I also decided to go to 3 rather than 4 bearings. There’s a decent bit of debate on which is preferable, but since I’m trying to save weight and carriage+screws+bearing is decently hefty I thought I’d give it a go.

Stuff you’ll need to do this:

Allen Keys in a variety of sizes (2.5, 2 and 1.5 as a minimum 10mm is a big help).
Replacement Bearings (you could do it with stock, but it’s no extra effort, and my stock ones were crap) LM8LUU *3
Replacement Bed (as above, or one of the variety of other options available on ebay/amazon/aliexpress).

Start by removing the bed and set it to one side, then undo all the fasteners holding the original carriage down. Keep these bolts safe.

Then loosen these grub screws (obviously yours will be in the printer!) on both the front and back retaining blocks.


and undo the M3 screws holding the retaining blocks into the frame. I found I then had enough play with just the front ones removed to get the bearing blocks off the rods. Be very delicate if you’re doing it this way though, you don’t want to bend the rod/frame of the printer.

Slide all the blocks forward off the rails and set them down somewhere you can work on them.

The bearings friction fit into the blocks. This is where your small 1.5mm allen key comes in. Jam it in the slot in the bottom of the block, then grab your 10mm key and use it to jam the old bearing out of the block.


As they say in the book of lies, refitting is the reverse of removal. DONT take the allen key out of the block though, it’s a right PITA to reinsert. Just push the replacement in then pop it out.20170930_084420

You can see the replacements overlap the blocks, but that’s not a problem.

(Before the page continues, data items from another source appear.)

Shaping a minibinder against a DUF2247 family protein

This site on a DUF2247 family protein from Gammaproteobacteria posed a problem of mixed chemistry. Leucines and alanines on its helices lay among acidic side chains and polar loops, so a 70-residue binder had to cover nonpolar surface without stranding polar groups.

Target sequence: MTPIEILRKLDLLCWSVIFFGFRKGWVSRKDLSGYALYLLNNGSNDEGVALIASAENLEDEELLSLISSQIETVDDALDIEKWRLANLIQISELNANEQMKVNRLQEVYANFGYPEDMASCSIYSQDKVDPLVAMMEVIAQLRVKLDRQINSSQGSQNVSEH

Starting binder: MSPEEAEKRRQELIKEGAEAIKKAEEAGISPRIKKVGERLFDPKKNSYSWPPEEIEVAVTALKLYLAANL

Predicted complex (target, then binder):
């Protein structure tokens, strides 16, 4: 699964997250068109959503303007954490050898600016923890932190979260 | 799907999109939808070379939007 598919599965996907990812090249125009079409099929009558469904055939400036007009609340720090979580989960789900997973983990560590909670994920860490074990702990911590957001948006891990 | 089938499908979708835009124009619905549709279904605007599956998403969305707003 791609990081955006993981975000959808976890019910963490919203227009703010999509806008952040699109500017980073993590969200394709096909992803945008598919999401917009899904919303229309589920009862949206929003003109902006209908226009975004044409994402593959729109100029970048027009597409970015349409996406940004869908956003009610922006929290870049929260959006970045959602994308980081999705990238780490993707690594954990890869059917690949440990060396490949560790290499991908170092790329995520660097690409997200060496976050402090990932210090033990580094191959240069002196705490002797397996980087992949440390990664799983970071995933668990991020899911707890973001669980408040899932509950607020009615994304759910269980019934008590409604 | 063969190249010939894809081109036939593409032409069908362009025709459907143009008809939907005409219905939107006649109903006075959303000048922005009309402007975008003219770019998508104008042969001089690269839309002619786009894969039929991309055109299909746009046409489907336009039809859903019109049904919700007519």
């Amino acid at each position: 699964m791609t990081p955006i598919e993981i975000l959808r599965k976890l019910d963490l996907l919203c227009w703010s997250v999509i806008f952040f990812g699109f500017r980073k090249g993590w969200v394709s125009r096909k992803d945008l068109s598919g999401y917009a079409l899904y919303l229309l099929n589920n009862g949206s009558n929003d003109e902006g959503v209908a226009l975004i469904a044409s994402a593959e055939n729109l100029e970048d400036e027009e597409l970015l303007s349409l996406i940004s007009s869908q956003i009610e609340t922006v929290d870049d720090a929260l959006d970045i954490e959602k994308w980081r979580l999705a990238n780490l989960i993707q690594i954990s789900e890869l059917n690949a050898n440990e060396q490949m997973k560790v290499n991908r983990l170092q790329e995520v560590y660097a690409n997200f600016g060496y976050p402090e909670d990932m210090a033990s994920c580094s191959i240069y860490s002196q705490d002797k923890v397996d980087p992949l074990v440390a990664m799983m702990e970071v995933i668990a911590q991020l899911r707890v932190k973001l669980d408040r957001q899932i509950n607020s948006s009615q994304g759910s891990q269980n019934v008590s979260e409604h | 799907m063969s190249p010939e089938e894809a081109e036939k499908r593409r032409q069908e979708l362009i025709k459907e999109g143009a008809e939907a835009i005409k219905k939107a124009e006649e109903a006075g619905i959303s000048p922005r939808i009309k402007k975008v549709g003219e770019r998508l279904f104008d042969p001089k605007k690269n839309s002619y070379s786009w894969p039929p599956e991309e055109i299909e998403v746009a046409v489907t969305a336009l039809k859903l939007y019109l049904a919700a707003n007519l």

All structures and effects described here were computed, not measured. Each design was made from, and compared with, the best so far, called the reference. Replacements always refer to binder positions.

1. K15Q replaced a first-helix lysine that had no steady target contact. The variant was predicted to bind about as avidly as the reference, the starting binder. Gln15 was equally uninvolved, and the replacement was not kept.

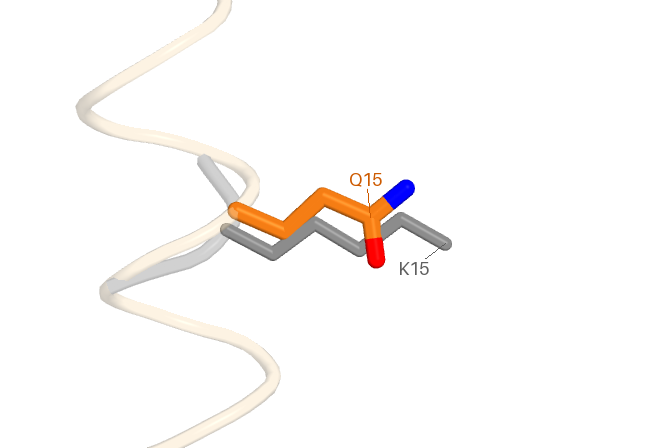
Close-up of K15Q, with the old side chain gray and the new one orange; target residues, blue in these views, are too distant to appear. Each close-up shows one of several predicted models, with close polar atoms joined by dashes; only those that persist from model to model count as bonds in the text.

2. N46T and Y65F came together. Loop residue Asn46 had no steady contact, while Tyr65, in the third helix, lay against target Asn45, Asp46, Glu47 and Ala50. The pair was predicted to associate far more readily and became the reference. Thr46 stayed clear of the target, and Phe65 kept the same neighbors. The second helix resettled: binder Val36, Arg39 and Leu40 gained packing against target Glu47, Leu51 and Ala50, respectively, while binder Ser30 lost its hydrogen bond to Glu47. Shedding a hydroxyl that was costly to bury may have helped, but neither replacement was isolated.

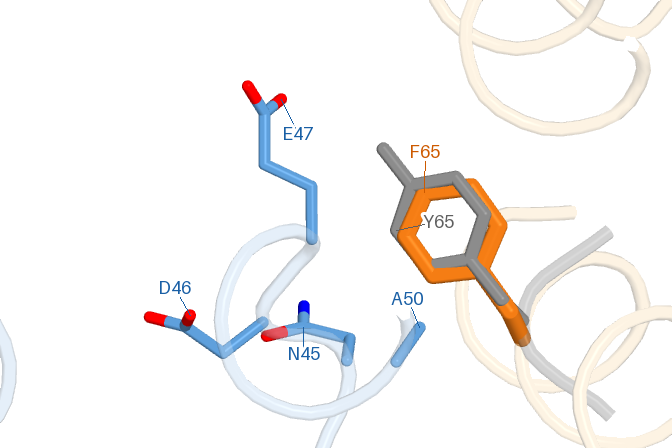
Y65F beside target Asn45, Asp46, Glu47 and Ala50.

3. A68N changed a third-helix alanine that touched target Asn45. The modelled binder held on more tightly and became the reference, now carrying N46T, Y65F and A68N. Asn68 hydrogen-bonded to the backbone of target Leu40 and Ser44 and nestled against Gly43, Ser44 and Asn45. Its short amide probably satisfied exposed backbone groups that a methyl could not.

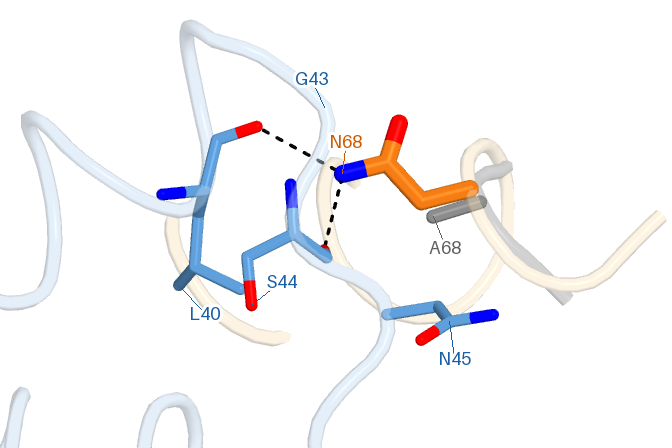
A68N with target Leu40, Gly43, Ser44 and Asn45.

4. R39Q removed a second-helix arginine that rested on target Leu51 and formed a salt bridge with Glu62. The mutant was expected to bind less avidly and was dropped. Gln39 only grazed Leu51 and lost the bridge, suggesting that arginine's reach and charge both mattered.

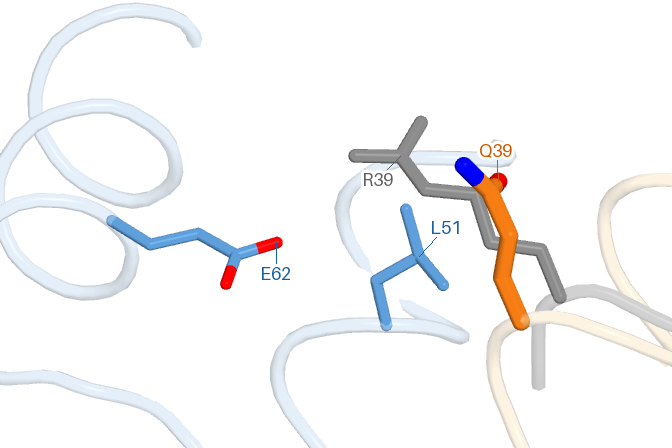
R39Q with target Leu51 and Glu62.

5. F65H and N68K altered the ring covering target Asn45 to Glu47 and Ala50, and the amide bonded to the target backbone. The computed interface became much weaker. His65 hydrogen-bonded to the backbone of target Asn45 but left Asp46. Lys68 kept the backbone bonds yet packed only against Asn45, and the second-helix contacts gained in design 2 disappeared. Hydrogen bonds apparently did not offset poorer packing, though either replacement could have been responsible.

You can now refit the blocks on the rails 2 on the left, 1 on the right. This is important (and opposite to the orientation my plate wanted to be run in) as the limit switch triggers off the rear left block, if it’s in the middle you’re in for a very noisy homing process.

Before you go around fastening everything back up (refitting is the reverse of removal as the book of lies says!) make sure to check the back left bearing will infact trigger the endstop.


On my machine I had to have the bearing off centre or it fouled the endstop switches and wouldn’t trigger (which I realised only after preheating the bed to 100c for my next print!)

As you’re fastening everything back up I suggest you also do the Y axis alignment process to make sure it’s as straight as it can be.